The results floored me. The women were not just responding, but POWERFULLY.

A green-eyed cutie with light brown pixie-like hair and a sundress wrote me the one email that forever cured me of my “Mr. Nice Guy” and “Mr. Neutral Guy” thinking.

The subject line was “WOW!” and in the message she wrote:

I am so glad you wrote to me.

I got to the line in your profile about “being kissed properly and often” and my heart sped up.

YES! I’m a girl through and through and I WOULD LOVE to meet a real man for a change!

Call me,

Kerry

(210-XXX-XXXX)

Within half an hour we were on the phone.

Two major limiting beliefs down, one to go. How would I tell him that I was in a cast for two months?

The conversation was going very well.

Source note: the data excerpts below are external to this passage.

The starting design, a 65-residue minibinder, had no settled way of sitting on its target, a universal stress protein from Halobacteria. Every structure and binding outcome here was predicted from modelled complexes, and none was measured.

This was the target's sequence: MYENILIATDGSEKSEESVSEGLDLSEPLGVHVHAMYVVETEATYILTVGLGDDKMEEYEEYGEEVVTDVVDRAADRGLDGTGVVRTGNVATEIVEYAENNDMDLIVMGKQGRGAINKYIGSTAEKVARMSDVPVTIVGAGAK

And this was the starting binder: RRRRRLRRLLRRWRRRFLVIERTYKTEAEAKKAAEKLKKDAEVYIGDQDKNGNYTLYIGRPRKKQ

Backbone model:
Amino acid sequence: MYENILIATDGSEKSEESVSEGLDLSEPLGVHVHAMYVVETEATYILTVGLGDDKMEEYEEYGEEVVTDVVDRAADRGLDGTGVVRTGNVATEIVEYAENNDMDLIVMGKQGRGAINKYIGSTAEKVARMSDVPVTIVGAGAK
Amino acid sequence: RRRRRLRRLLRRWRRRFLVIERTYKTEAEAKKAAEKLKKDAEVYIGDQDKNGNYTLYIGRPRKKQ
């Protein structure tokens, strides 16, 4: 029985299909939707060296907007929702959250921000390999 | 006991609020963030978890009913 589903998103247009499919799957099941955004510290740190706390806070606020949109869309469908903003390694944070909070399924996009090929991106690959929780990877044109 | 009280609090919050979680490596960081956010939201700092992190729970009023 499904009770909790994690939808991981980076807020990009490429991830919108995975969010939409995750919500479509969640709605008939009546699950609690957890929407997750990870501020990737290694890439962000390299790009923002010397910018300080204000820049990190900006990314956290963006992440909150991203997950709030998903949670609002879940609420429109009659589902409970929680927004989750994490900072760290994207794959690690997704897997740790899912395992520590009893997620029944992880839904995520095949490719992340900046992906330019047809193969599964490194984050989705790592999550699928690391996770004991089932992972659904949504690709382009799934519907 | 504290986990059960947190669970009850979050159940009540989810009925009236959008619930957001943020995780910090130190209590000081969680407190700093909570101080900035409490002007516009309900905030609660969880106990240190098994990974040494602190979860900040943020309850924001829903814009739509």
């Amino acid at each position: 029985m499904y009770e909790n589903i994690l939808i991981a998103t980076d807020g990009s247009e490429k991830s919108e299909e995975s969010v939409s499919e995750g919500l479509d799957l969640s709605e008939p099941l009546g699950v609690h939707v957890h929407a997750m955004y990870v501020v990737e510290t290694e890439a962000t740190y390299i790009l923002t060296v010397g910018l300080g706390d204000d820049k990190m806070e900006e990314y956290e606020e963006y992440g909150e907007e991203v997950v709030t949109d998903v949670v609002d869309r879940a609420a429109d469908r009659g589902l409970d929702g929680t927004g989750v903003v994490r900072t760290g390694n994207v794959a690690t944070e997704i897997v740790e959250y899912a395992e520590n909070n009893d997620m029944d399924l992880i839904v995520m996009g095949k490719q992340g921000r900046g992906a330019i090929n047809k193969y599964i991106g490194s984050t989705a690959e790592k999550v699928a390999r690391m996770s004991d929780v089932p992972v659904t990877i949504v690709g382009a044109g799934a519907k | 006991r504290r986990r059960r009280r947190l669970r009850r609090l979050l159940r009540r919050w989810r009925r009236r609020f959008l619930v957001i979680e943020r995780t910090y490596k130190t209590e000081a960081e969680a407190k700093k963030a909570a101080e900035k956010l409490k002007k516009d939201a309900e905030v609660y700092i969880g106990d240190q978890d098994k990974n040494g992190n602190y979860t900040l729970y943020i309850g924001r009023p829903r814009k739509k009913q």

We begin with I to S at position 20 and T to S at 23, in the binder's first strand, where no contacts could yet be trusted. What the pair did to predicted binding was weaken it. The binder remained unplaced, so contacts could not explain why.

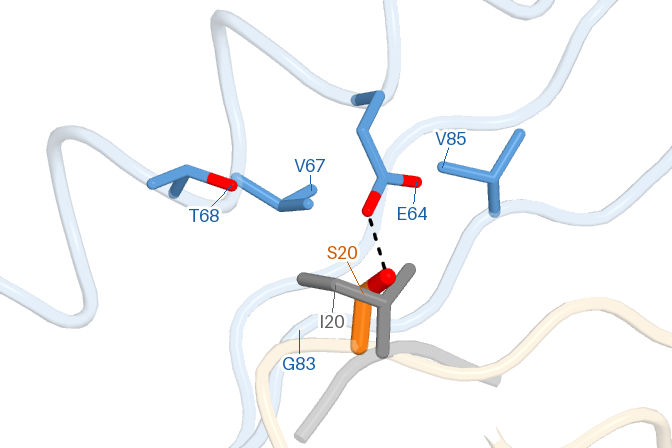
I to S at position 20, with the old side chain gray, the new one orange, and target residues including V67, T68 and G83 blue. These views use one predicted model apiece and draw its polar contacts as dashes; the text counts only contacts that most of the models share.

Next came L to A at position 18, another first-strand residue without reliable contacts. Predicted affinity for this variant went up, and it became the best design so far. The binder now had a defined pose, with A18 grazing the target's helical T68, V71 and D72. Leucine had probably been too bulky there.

She had a sweet, feminine voice and a kind heart. Finally, it was time to talk about the meeting in person.

I said, “Look, there’s something you should know. I just broke my leg and I’ve been in a cast for two months.”

She responded with the expected “My God… are you okay?” kind of thing, but what she said next is what shook me to the core.

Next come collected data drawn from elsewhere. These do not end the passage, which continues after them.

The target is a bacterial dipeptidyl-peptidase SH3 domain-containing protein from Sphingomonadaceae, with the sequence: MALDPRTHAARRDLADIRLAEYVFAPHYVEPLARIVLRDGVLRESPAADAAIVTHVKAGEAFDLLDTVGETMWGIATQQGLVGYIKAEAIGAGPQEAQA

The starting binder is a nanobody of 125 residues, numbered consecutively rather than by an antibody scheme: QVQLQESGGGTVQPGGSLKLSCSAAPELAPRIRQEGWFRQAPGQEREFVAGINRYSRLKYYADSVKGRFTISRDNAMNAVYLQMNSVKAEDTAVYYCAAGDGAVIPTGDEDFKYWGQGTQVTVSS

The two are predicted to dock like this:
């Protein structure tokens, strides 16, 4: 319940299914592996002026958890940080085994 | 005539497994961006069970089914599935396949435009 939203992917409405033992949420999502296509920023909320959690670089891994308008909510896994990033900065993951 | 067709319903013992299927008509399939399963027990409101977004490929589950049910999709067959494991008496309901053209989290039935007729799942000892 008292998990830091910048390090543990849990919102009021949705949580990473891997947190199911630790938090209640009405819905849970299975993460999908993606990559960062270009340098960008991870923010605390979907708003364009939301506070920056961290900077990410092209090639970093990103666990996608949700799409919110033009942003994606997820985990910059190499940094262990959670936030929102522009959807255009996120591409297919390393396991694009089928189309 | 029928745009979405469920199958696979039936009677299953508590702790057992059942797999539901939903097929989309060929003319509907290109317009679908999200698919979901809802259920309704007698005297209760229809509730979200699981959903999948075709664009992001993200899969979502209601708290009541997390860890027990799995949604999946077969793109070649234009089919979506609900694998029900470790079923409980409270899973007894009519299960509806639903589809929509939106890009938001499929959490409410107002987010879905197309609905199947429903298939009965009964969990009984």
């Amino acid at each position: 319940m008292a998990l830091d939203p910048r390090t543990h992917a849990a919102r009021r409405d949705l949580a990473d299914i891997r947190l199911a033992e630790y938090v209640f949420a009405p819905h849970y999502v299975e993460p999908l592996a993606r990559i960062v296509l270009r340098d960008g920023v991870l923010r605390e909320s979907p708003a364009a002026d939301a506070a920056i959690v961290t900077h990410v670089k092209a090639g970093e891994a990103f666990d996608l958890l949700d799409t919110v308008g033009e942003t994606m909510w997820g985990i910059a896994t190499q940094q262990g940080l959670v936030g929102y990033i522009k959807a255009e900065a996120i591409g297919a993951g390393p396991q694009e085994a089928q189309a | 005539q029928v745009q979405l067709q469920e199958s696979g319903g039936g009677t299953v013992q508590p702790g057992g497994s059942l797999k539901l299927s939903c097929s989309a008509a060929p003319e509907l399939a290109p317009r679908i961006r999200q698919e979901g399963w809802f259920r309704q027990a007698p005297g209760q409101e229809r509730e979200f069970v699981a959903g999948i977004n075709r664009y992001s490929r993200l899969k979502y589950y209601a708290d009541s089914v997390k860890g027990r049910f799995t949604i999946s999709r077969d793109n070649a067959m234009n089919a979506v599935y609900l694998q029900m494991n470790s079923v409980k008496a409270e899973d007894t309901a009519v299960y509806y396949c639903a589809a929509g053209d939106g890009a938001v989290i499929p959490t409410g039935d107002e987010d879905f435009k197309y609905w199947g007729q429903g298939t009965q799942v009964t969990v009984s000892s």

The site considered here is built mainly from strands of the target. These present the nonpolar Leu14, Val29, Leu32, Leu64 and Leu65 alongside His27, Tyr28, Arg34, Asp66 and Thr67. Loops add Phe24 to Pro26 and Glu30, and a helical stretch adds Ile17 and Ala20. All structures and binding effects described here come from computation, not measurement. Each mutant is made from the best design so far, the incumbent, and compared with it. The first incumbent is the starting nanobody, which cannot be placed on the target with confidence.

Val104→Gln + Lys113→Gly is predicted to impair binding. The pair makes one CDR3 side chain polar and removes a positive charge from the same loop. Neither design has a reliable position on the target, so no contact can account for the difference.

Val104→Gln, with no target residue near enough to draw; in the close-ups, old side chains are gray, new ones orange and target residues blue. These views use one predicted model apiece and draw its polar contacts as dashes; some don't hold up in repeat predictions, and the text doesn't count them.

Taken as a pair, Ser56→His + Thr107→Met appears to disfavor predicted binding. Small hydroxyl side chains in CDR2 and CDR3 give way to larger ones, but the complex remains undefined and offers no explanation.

“Okay, so the five days of lying in the house must be pretty boring. Why don’t I take you out on Friday night, my invite? We can celebrate you being able to get out of the house again!”

“Um…what about crutches and stuff?” I said.

“What’s the problem?” she replied.

There wasn’t one for her. only me

Friday night we went out and had a great time. Dinner turned into a jazz club, which again stayed out all night.

At one point, contrary to my doctors’ orders, I got rid of the crutches around my steel-reinforced left ankle as best I could.

At the end of the night, she joked around calling me “Superman.” She loved that she didn’t let a temporary roadblock get in the way of my fun. And she loved being kissed properly and often.

And what do you know, there was a second date. And a third. And my leg healed up just fine anyway.

Kerri and I ended up dating for months and months. Ultimately, I was the one who decided that she wasn’t the one for me in the long run.

Guys, it’s obvious from all of this that being a man, not being afraid to position yourself as a sexual presence, and of course, CONFIDENCE really, really works like magic with women.

And whatever your complexes are, there are probably women who do NOT share them with you. So it’s time to throw them out the window. That’s obvious.

But here’s the part you may not have gotten: relationship management starts THE MOMENT YOU KNOW IT.

The tone you set from the first time you meet her is going to shape her image of you as a man. From there, you go on to maintain his attraction for as long as you like or create doubts in his mind that perpetuate a “revolving door” of women in your life.

This means having to start from scratch over and over again, only to have a woman you really started to like disappear into thin air…again.

The truth is that women FOLLOW YOUR LEADER.

And I am convinced that you can be a man who not only creates attraction but KEEPS IT as long as you want. YOU can welcome women into your reality instead of being led by the nose like a comedy character.